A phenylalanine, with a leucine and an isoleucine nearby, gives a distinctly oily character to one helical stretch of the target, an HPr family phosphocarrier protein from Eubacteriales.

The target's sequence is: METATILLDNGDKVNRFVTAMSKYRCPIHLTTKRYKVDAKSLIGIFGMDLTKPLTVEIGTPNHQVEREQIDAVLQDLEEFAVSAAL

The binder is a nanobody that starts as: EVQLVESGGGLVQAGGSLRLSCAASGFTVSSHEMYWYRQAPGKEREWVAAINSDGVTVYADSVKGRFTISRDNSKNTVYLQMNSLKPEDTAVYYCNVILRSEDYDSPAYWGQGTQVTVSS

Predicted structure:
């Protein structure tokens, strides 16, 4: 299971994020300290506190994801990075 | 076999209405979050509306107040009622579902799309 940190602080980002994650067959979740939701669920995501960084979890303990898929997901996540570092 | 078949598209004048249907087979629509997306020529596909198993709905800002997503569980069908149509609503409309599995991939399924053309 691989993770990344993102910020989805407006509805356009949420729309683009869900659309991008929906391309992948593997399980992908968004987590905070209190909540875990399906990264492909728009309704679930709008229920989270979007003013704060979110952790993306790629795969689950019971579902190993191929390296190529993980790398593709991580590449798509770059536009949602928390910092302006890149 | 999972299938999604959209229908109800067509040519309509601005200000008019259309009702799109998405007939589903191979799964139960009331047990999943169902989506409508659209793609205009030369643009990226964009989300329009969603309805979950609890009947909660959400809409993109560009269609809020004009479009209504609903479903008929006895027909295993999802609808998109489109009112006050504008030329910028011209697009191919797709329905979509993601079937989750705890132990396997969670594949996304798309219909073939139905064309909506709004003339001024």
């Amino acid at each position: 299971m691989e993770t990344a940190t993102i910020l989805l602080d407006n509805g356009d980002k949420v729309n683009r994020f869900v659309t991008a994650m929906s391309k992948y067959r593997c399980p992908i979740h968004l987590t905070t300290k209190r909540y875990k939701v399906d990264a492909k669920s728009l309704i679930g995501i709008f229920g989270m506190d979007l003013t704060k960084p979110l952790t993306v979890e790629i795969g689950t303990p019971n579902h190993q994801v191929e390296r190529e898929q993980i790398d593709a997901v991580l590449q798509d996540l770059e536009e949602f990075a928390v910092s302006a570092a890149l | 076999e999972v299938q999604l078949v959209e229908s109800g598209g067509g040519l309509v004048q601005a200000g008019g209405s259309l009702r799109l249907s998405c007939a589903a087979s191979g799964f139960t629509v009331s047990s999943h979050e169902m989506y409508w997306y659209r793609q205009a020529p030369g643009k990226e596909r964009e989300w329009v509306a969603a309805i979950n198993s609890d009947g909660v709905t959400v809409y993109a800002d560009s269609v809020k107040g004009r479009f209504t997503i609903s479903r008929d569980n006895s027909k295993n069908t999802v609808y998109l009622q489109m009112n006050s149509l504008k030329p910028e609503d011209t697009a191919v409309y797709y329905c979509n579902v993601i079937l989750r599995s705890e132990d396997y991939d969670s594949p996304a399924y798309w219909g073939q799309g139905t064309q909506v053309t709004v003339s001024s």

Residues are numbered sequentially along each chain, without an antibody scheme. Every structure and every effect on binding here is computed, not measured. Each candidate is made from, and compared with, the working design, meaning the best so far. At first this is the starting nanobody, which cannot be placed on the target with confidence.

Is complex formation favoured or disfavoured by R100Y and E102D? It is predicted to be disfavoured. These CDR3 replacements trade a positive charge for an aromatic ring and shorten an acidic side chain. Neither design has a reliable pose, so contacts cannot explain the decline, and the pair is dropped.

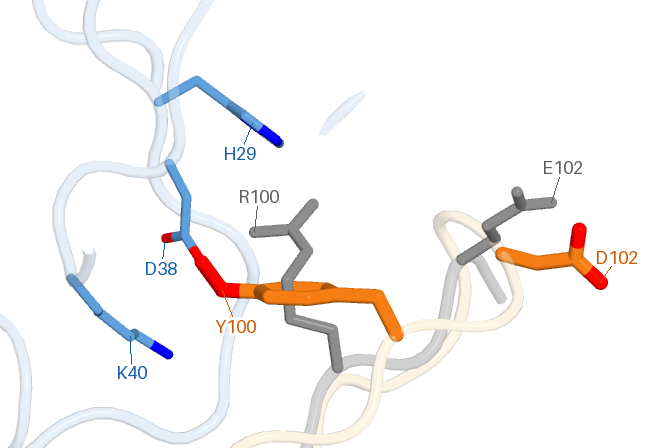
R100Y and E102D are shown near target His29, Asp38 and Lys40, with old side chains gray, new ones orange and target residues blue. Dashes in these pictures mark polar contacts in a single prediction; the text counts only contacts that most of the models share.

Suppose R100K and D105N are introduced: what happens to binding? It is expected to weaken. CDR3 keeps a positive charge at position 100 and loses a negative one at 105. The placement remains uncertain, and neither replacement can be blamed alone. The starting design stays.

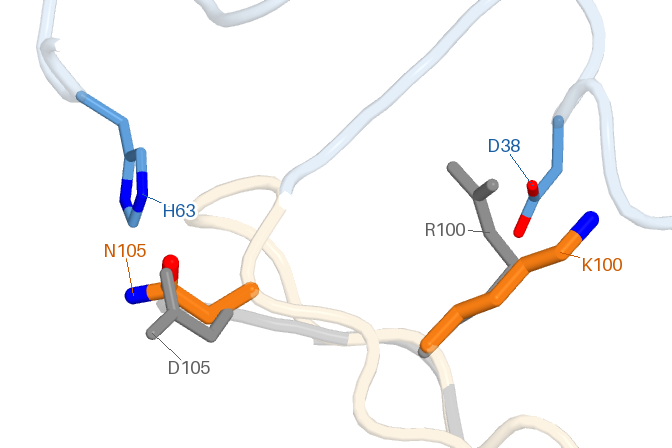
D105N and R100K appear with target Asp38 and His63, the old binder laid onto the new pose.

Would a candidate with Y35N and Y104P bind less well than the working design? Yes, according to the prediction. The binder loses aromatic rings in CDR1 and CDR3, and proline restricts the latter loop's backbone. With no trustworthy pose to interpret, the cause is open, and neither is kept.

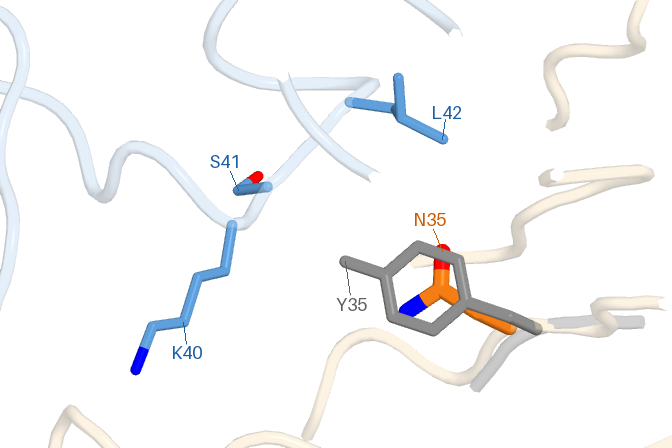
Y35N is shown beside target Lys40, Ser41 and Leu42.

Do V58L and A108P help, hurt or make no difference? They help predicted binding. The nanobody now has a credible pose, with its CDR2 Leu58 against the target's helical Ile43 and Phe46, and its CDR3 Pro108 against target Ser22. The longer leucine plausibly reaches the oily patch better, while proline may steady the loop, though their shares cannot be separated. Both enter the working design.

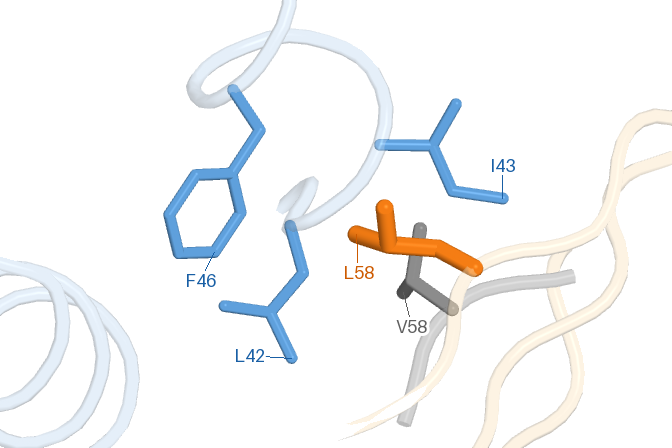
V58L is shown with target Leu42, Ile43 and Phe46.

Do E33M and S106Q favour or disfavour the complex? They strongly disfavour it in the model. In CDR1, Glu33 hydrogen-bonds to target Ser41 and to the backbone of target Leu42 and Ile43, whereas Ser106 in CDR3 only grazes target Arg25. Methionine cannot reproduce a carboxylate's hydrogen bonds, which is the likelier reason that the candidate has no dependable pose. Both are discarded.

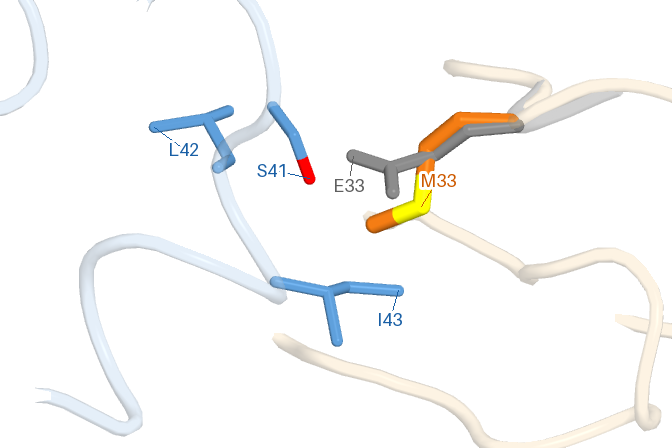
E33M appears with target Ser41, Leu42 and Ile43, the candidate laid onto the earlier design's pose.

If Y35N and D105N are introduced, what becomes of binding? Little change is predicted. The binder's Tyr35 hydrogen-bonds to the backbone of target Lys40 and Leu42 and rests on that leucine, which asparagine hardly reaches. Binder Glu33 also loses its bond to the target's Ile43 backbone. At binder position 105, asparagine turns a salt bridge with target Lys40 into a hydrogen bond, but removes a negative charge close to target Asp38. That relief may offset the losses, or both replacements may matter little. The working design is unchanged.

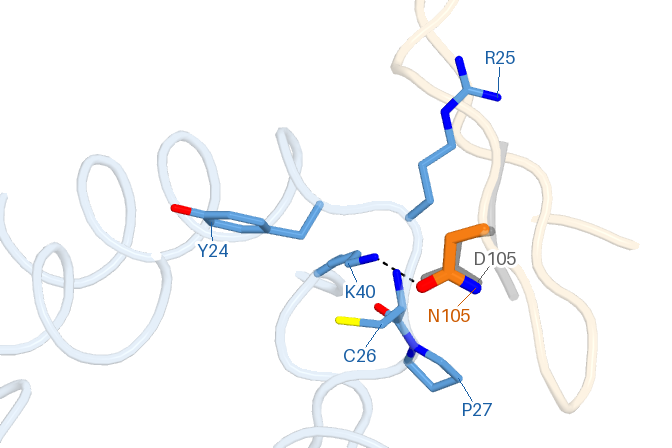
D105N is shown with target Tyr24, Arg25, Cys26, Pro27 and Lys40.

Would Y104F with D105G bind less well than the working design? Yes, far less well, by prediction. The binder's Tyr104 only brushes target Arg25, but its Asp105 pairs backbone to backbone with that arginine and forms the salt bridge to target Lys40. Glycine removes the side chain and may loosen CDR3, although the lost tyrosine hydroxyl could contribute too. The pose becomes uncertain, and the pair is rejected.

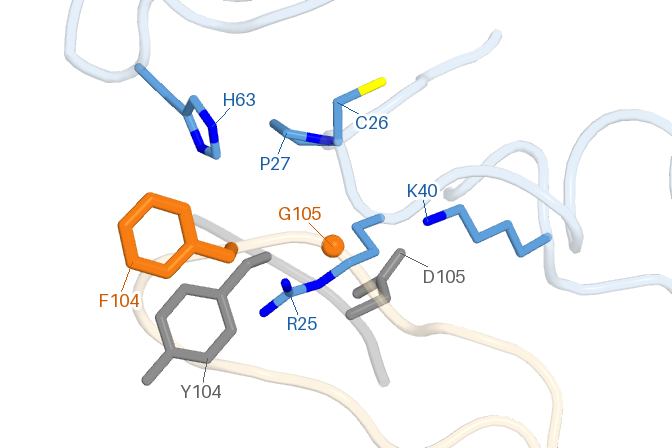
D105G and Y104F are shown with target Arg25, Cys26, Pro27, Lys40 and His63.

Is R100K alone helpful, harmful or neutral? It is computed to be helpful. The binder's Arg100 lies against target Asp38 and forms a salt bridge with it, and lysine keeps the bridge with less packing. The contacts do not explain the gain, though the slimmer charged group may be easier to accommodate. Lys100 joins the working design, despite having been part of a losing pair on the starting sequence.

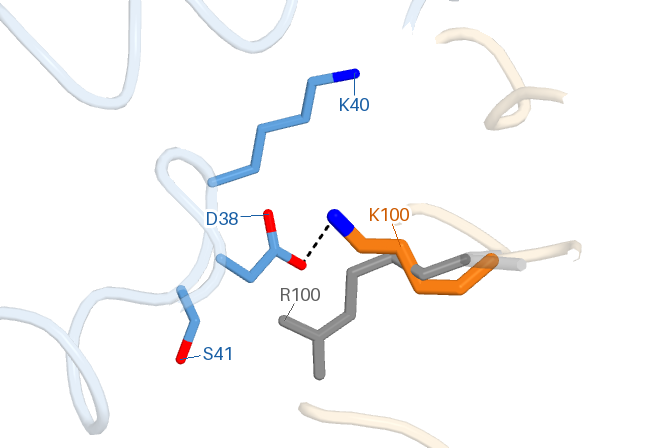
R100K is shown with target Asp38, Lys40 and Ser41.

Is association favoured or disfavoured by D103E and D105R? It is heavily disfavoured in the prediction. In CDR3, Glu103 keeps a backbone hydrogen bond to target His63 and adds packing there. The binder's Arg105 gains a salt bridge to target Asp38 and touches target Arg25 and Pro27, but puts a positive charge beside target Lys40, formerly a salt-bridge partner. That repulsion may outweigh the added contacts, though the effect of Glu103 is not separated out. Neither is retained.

· · ·

Action item:
Extract the full listing exactly, with the pictures left out.

Final answer:
A phenylalanine, with a leucine and an isoleucine nearby, gives a distinctly oily character to one helical stretch of the target, an HPr family phosphocarrier protein from Eubacteriales.

The target's sequence is: METATILLDNGDKVNRFVTAMSKYRCPIHLTTKRYKVDAKSLIGIFGMDLTKPLTVEIGTPNHQVEREQIDAVLQDLEEFAVSAAL

The binder is a nanobody that starts as: EVQLVESGGGLVQAGGSLRLSCAASGFTVSSHEMYWYRQAPGKEREWVAAINSDGVTVYADSVKGRFTISRDNSKNTVYLQMNSLKPEDTAVYYCNVILRSEDYDSPAYWGQGTQVTVSS

Predicted structure:
């Protein structure tokens, strides 16, 4: 299971994020300290506190994801990075 | 076999209405979050509306107040009622579902799309 940190602080980002994650067959979740939701669920995501960084979890303990898929997901996540570092 | 078949598209004048249907087979629509997306020529596909198993709905800002997503569980069908149509609503409309599995991939399924053309 691989993770990344993102910020989805407006509805356009949420729309683009869900659309991008929906391309992948593997399980992908968004987590905070209190909540875990399906990264492909728009309704679930709008229920989270979007003013704060979110952790993306790629795969689950019971579902190993191929390296190529993980790398593709991580590449798509770059536009949602928390910092302006890149 | 999972299938999604959209229908109800067509040519309509601005200000008019259309009702799109998405007939589903191979799964139960009331047990999943169902989506409508659209793609205009030369643009990226964009989300329009969603309805979950609890009947909660959400809409993109560009269609809020004009479009209504609903479903008929006895027909295993999802609808998109489109009112006050504008030329910028011209697009191919797709329905979509993601079937989750705890132990396997969670594949996304798309219909073939139905064309909506709004003339001024």
């Amino acid at each position: 299971m691989e993770t990344a940190t993102i910020l989805l602080d407006n509805g356009d980002k949420v729309n683009r994020f869900v659309t991008a994650m929906s391309k992948y067959r593997c399980p992908i979740h968004l987590t905070t300290k209190r909540y875990k939701v399906d990264a492909k669920s728009l309704i679930g995501i709008f229920g989270m506190d979007l003013t704060k960084p979110l952790t993306v979890e790629i795969g689950t303990p019971n579902h190993q994801v191929e390296r190529e898929q993980i790398d593709a997901v991580l590449q798509d996540l770059e536009e949602f990075a928390v910092s302006a570092a890149l | 076999e999972v299938q999604l078949v959209e229908s109800g598209g067509g040519l309509v004048q601005a200000g008019g209405s259309l009702r799109l249907s998405c007939a589903a087979s191979g799964f139960t629509v009331s047990s999943h979050e169902m989506y409508w997306y659209r793609q205009a020529p030369g643009k990226e596909r964009e989300w329009v509306a969603a309805i979950n198993s609890d009947g909660v709905t959400v809409y993109a800002d560009s269609v809020k107040g004009r479009f209504t997503i609903s479903r008929d569980n006895s027909k295993n069908t999802v609808y998109l009622q489109m009112n006050s149509l504008k030329p910028e609503d011209t697009a191919v409309y797709y329905c979509n579902v993601i079937l989750r599995s705890e132990d396997y991939d969670s594949p996304a399924y798309w219909g073939q799309g139905t064309q909506v053309t709004v003339s001024s």

Residues are numbered sequentially along each chain, without an antibody scheme. Every structure and every effect on binding here is computed, not measured. Each candidate is made from, and compared with, the working design, meaning the best so far. At first this is the starting nanobody, which cannot be placed on the target with confidence.

Is complex formation favoured or disfavoured by R100Y and E102D? It is predicted to be disfavoured. These CDR3 replacements trade a positive charge for an aromatic ring and shorten an acidic side chain. Neither design has a reliable pose, so contacts cannot explain the decline, and the pair is dropped.

R100Y and E102D are shown near target His29, Asp38 and Lys40, with old side chains gray, new ones orange and target residues blue. Dashes in these pictures mark polar contacts in a single prediction; the text counts only contacts that most of the models share.

Suppose R100K and D105N are introduced: what happens to binding? It is expected to weaken. CDR3 keeps a positive charge at position 100 and loses a negative one at 105. The placement remains uncertain, and neither replacement can be blamed alone. The starting design stays.

D105N and R100K appear with target Asp38 and His63, the old binder laid onto the new pose.

Would a candidate with Y35N and Y104P bind less well than the working design? Yes, according to the prediction. The binder loses aromatic rings in CDR1 and CDR3, and proline restricts the latter loop's backbone. With no trustworthy pose to interpret, the cause is open, and neither is kept.

Y35N is shown beside target Lys40, Ser41 and Leu42.

Do V58L and A108P help, hurt or make no difference? They help predicted binding. The nanobody now has a credible pose, with its CDR2 Leu58 against the target's helical Ile43 and Phe46, and its CDR3 Pro108 against target Ser22. The longer leucine plausibly reaches the oily patch better, while proline may steady the loop, though their shares cannot be separated. Both enter the working design.

V58L is shown with target Leu42, Ile43 and Phe46.

Do E33M and S106Q favour or disfavour the complex? They strongly disfavour it in the model. In CDR1, Glu33 hydrogen-bonds to target Ser41 and to the backbone of target Leu42 and Ile43, whereas Ser106 in CDR3 only grazes target Arg25. Methionine cannot reproduce a carboxylate's hydrogen bonds, which is the likelier reason that the candidate has no dependable pose. Both are discarded.

E33M appears with target Ser41, Leu42 and Ile43, the candidate laid onto the earlier design's pose.

If Y35N and D105N are introduced, what becomes of binding? Little change is predicted. The binder's Tyr35 hydrogen-bonds to the backbone of target Lys40 and Leu42 and rests on that leucine, which asparagine hardly reaches. Binder Glu33 also loses its bond to the target's Ile43 backbone. At binder position 105, asparagine turns a salt bridge with target Lys40 into a hydrogen bond, but removes a negative charge close to target Asp38. That relief may offset the losses, or both replacements may matter little. The working design is unchanged.

D105N is shown with target Tyr24, Arg25, Cys26, Pro27 and Lys40.

Would Y104F with D105G bind less well than the working design? Yes, far less well, by prediction. The binder's Tyr104 only brushes target Arg25, but its Asp105 pairs backbone to backbone with that arginine and forms the salt bridge to target Lys40. Glycine removes the side chain and may loosen CDR3, although the lost tyrosine hydroxyl could contribute too. The pose becomes uncertain, and the pair is rejected.

D105G and Y104F are shown with target Arg25, Cys26, Pro27, Lys40 and His63.

Is R100K alone helpful, harmful or neutral? It is computed to be helpful. The binder's Arg100 lies against target Asp38 and forms a salt bridge with it, and lysine keeps the bridge with less packing. The contacts do not explain the gain, though the slimmer charged group may be easier to accommodate. Lys100 joins the working design, despite having been part of a losing pair on the starting sequence.

R100K is shown with target Asp38, Lys40 and Ser41.

Is association favoured or disfavoured by D103E and D105R? It is heavily disfavoured in the prediction. In CDR3, Glu103 keeps a backbone hydrogen bond to target His63 and adds packing there. The binder's Arg105 gains a salt bridge to target Asp38 and touches target Arg25 and Pro27, but puts a positive charge beside target Lys40, formerly a salt-bridge partner. That repulsion may outweigh the added contacts, though the effect of Glu103 is not separated out. Neither is retained.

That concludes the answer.